Set the axis of your fluid so it passes through the center of this face (if it doesn't already... you can do this in Define->Boundary Conditions and select the fluid volume) and then you can look at tangential velocity. That'll work for contour plots. For quantifying, what are you trying to get across? You could do an average of the tangential velocity in the Report->Surface Integrals.

Hope this helps, and good luck, Jason

Thanks for the response Jason. Your suggestion of setting the axis of fluid seems to work. For quantifying, I figured out to express that swirl in terms of an "angle": arctan(v-tangential/v-axial)

I guess I have two methods to do this: Method1:Should I write a custom-field function for this eqn and then get an area-wtd average, or Method2: just compute average v-tangential and average v-axial, divide them and then take inverse tangent. Hope I am making sense... Which one would be correct? Or do you have something else?

Thanks in advance...

--Nak

Nak

suppose that:

U -> axial velocity.
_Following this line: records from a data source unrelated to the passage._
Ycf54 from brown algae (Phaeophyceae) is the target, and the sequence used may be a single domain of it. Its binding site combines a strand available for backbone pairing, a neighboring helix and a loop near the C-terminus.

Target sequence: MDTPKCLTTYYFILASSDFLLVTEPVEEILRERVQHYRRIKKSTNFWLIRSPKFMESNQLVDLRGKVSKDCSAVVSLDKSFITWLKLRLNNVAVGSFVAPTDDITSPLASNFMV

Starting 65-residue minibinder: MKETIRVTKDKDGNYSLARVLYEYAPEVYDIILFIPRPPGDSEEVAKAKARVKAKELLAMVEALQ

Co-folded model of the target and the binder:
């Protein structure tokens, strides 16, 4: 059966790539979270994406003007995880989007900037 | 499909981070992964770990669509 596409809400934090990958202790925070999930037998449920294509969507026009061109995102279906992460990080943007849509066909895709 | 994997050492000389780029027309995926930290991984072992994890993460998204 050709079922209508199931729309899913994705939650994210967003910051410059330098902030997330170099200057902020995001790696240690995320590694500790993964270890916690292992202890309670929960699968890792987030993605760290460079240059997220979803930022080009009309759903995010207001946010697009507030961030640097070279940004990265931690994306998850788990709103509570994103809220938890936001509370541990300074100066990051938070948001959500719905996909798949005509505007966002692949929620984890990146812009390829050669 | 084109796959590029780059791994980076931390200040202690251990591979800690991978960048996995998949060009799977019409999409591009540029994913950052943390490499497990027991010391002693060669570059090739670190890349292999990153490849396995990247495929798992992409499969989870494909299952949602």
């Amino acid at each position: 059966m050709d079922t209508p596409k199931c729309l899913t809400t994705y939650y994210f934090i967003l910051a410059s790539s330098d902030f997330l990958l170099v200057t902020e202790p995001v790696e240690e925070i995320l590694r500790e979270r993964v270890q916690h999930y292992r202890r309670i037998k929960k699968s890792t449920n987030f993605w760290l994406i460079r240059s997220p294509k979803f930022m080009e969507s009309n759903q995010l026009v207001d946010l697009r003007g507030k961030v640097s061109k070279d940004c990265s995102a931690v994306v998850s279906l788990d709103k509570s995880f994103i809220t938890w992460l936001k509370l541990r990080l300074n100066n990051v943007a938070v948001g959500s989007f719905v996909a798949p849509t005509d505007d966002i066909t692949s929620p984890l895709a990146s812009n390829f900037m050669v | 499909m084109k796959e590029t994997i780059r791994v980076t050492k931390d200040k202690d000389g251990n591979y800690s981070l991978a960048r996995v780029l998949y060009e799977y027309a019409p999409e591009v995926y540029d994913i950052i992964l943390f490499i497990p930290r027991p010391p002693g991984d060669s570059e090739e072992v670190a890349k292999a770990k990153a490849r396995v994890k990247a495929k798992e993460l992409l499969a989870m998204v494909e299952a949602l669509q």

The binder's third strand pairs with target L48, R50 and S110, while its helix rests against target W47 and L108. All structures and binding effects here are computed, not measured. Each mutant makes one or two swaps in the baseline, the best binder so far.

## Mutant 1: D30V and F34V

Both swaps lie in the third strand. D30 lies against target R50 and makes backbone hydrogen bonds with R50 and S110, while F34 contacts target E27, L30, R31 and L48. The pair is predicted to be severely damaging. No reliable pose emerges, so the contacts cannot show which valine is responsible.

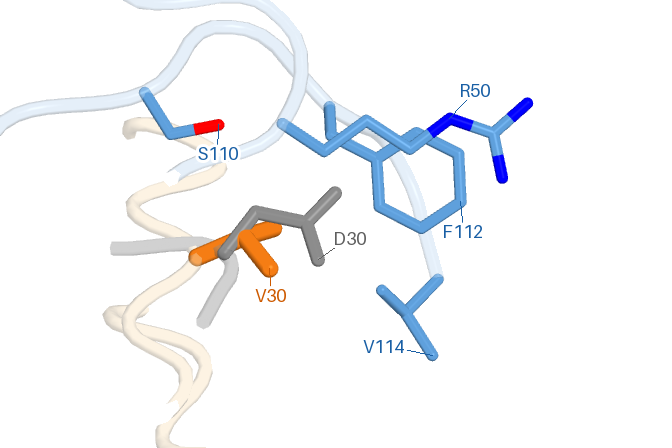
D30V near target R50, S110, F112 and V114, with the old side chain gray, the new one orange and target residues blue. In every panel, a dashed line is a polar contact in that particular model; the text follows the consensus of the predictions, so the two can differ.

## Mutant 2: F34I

V -> circunferencial velocity. r -> radial coordinate. tita -> angular coordinate R -> the pipe radio.

now suppose that:

A -> surface integral between 0 and R in the radial coordinate and between 0 and 2Pi in the angular coordinate of the quantity U*V*r in the interest cross section of the duct.

B -> surface integral between 0 and R in the radial coordinate and between o and 2Pi in the angular coordinate of the quantity (U^2)*R in the interest cross section of the duct.

The deficition of Swirl of Gupta (1984) is:

Sn = A/B

You can define the quantity U*V*r and the quantity (U^2)*R in: Define>Custom Field Functions

The in Report>Surface Integral you can calculate A and B

sorry for my English

Hugo

You can try it both ways (they seem relatively simple to try), but I'd use a custom field function. Using a CFF would also allow you to plot it as a contour.

Good luck, Jason

OK, I calculated the Gupta-definition of Swirl number using custom field functions (one each for tangential and axial fluxes and then divide the numbers).

Question: I get a negative value, -0.02, is it OK to get a negative swirl number? Does make sense physically?

Thank you all for the inputs...

--Naweed.

Nak. if you check The definition that I gave you, B is always positive but A is not necessary positive and the sign depend on the direction of the circunferencial velocity.

It's Ok to get a negative swirl number.

good luck

[Matt_Jon]

Quote:

Originally Posted by hugo
;137577

Nak

suppose that:

U -> axial velocity. V -> circunferencial velocity. r -> radial coordinate. tita -> angular coordinate R -> the pipe radio.

now suppose that:

A -> surface integral between 0 and R in the radial coordinate and between 0 and 2Pi in the angular coordinate of the quantity U*V*r in the interest cross section of the duct.

B -> surface integral between 0 and R in the radial coordinate and between o and 2Pi in the angular coordinate of the quantity (U^2)*R in the interest cross section of the duct.

The deficition of Swirl of Gupta (1984) is:

Sn = A/B

You can define the quantity U*V*r and the quantity (U^2)*R in: Define>Custom Field Functions

The in Report>Surface Integral you can calculate A and B

sorry for my English

Hugo

12 years later, and very helpful for me. Thank you sir!